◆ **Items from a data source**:
:::
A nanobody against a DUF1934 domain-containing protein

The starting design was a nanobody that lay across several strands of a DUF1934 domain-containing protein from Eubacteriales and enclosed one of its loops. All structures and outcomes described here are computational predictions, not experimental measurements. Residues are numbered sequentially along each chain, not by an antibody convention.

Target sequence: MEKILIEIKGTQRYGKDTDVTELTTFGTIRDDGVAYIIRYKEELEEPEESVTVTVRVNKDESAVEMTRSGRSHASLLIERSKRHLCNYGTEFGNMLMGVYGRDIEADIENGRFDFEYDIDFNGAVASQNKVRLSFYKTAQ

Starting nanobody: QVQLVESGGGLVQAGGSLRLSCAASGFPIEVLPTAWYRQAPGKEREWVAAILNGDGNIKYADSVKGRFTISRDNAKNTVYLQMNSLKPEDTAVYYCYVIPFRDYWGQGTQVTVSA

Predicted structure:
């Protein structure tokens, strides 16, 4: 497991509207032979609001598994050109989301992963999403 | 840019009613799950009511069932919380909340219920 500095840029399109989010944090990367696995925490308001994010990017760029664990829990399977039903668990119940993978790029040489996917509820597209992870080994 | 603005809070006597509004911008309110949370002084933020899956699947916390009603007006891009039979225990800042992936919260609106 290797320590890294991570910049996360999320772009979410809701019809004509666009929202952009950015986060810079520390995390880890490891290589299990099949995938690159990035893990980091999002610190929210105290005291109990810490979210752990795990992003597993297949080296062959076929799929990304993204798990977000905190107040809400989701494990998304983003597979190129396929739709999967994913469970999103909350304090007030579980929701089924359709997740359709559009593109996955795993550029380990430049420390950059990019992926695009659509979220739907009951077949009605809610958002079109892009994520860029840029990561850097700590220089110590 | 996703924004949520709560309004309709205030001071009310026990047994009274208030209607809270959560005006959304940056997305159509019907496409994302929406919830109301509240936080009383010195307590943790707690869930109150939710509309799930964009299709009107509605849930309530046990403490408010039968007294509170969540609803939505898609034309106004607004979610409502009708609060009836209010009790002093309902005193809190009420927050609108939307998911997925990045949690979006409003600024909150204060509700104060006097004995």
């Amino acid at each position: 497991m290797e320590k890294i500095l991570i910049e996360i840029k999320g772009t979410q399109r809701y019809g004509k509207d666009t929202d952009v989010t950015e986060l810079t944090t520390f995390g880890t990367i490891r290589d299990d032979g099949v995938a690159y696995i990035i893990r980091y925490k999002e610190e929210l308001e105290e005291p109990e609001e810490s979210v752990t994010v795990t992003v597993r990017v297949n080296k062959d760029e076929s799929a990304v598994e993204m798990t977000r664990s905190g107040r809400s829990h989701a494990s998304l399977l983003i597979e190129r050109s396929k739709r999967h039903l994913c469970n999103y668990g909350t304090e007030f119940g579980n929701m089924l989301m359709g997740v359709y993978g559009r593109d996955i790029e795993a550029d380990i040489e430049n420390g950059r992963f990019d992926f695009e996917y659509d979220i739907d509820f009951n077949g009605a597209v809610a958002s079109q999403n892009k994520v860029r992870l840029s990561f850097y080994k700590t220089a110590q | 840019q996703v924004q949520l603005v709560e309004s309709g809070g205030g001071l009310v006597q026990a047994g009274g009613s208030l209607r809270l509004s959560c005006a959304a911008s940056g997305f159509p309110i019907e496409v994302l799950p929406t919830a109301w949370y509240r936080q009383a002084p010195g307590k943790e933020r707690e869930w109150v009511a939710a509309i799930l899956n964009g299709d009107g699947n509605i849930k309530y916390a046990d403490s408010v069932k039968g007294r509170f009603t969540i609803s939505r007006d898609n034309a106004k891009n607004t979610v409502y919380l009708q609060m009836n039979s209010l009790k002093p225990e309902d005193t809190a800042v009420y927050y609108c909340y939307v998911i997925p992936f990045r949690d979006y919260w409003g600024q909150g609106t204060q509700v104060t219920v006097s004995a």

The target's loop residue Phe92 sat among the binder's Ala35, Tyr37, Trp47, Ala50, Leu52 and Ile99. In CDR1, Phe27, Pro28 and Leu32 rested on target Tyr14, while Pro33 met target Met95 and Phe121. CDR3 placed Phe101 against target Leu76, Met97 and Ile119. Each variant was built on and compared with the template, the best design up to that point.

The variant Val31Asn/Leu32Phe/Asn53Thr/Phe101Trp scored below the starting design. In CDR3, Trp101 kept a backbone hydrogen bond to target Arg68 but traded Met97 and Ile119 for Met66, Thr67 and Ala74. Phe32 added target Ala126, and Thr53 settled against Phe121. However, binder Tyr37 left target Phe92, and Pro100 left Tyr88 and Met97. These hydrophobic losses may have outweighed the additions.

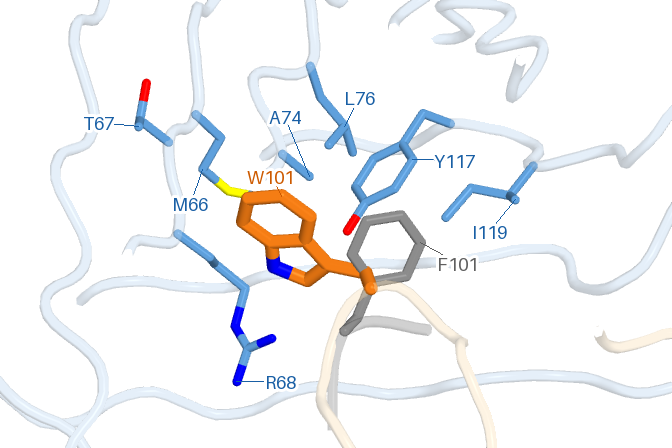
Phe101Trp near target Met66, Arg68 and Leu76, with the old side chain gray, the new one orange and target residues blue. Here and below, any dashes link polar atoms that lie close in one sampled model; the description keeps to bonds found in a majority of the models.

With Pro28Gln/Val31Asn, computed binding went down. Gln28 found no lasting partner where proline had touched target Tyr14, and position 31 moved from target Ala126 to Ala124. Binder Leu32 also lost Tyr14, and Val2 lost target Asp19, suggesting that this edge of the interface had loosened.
:::
◆ **Activity**: Quote every record above exactly, leaving out any pictures.

◆ **Output of the task**:
A nanobody against a DUF1934 domain-containing protein

The starting design was a nanobody that lay across several strands of a DUF1934 domain-containing protein from Eubacteriales and enclosed one of its loops. All structures and outcomes described here are computational predictions, not experimental measurements. Residues are numbered sequentially along each chain, not by an antibody convention.

Target sequence: MEKILIEIKGTQRYGKDTDVTELTTFGTIRDDGVAYIIRYKEELEEPEESVTVTVRVNKDESAVEMTRSGRSHASLLIERSKRHLCNYGTEFGNMLMGVYGRDIEADIENGRFDFEYDIDFNGAVASQNKVRLSFYKTAQ

Starting nanobody: QVQLVESGGGLVQAGGSLRLSCAASGFPIEVLPTAWYRQAPGKEREWVAAILNGDGNIKYADSVKGRFTISRDNAKNTVYLQMNSLKPEDTAVYYCYVIPFRDYWGQGTQVTVSA

Predicted structure:
């Protein structure tokens, strides 16, 4: 497991509207032979609001598994050109989301992963999403 | 840019009613799950009511069932919380909340219920 500095840029399109989010944090990367696995925490308001994010990017760029664990829990399977039903668990119940993978790029040489996917509820597209992870080994 | 603005809070006597509004911008309110949370002084933020899956699947916390009603007006891009039979225990800042992936919260609106 290797320590890294991570910049996360999320772009979410809701019809004509666009929202952009950015986060810079520390995390880890490891290589299990099949995938690159990035893990980091999002610190929210105290005291109990810490979210752990795990992003597993297949080296062959076929799929990304993204798990977000905190107040809400989701494990998304983003597979190129396929739709999967994913469970999103909350304090007030579980929701089924359709997740359709559009593109996955795993550029380990430049420390950059990019992926695009659509979220739907009951077949009605809610958002079109892009994520860029840029990561850097700590220089110590 | 996703924004949520709560309004309709205030001071009310026990047994009274208030209607809270959560005006959304940056997305159509019907496409994302929406919830109301509240936080009383010195307590943790707690869930109150939710509309799930964009299709009107509605849930309530046990403490408010039968007294509170969540609803939505898609034309106004607004979610409502009708609060009836209010009790002093309902005193809190009420927050609108939307998911997925990045949690979006409003600024909150204060509700104060006097004995």
């Amino acid at each position: 497991m290797e320590k890294i500095l991570i910049e996360i840029k999320g772009t979410q399109r809701y019809g004509k509207d666009t929202d952009v989010t950015e986060l810079t944090t520390f995390g880890t990367i490891r290589d299990d032979g099949v995938a690159y696995i990035i893990r980091y925490k999002e610190e929210l308001e105290e005291p109990e609001e810490s979210v752990t994010v795990t992003v597993r990017v297949n080296k062959d760029e076929s799929a990304v598994e993204m798990t977000r664990s905190g107040r809400s829990h989701a494990s998304l399977l983003i597979e190129r050109s396929k739709r999967h039903l994913c469970n999103y668990g909350t304090e007030f119940g579980n929701m089924l989301m359709g997740v359709y993978g559009r593109d996955i790029e795993a550029d380990i040489e430049n420390g950059r992963f990019d992926f695009e996917y659509d979220i739907d509820f009951n077949g009605a597209v809610a958002s079109q999403n892009k994520v860029r992870l840029s990561f850097y080994k700590t220089a110590q | 840019q996703v924004q949520l603005v709560e309004s309709g809070g205030g001071l009310v006597q026990a047994g009274g009613s208030l209607r809270l509004s959560c005006a959304a911008s940056g997305f159509p309110i019907e496409v994302l799950p929406t919830a109301w949370y509240r936080q009383a002084p010195g307590k943790e933020r707690e869930w109150v009511a939710a509309i799930l899956n964009g299709d009107g699947n509605i849930k309530y916390a046990d403490s408010v069932k039968g007294r509170f009603t969540i609803s939505r007006d898609n034309a106004k891009n607004t979610v409502y919380l009708q609060m009836n039979s209010l009790k002093p225990e309902d005193t809190a800042v009420y927050y609108c909340y939307v998911i997925p992936f990045r949690d979006y919260w409003g600024q909150g609106t204060q509700v104060t219920v006097s004995a």

The target's loop residue Phe92 sat among the binder's Ala35, Tyr37, Trp47, Ala50, Leu52 and Ile99. In CDR1, Phe27, Pro28 and Leu32 rested on target Tyr14, while Pro33 met target Met95 and Phe121. CDR3 placed Phe101 against target Leu76, Met97 and Ile119. Each variant was built on and compared with the template, the best design up to that point.

The variant Val31Asn/Leu32Phe/Asn53Thr/Phe101Trp scored below the starting design. In CDR3, Trp101 kept a backbone hydrogen bond to target Arg68 but traded Met97 and Ile119 for Met66, Thr67 and Ala74. Phe32 added target Ala126, and Thr53 settled against Phe121. However, binder Tyr37 left target Phe92, and Pro100 left Tyr88 and Met97. These hydrophobic losses may have outweighed the additions.

Phe101Trp near target Met66, Arg68 and Leu76, with the old side chain gray, the new one orange and target residues blue. Here and below, any dashes link polar atoms that lie close in one sampled model; the description keeps to bonds found in a majority of the models.

With Pro28Gln/Val31Asn, computed binding went down. Gln28 found no lasting partner where proline had touched target Tyr14, and position 31 moved from target Ala126 to Ala124. Binder Leu32 also lost Tyr14, and Val2 lost target Asp19, suggesting that this edge of the interface had loosened.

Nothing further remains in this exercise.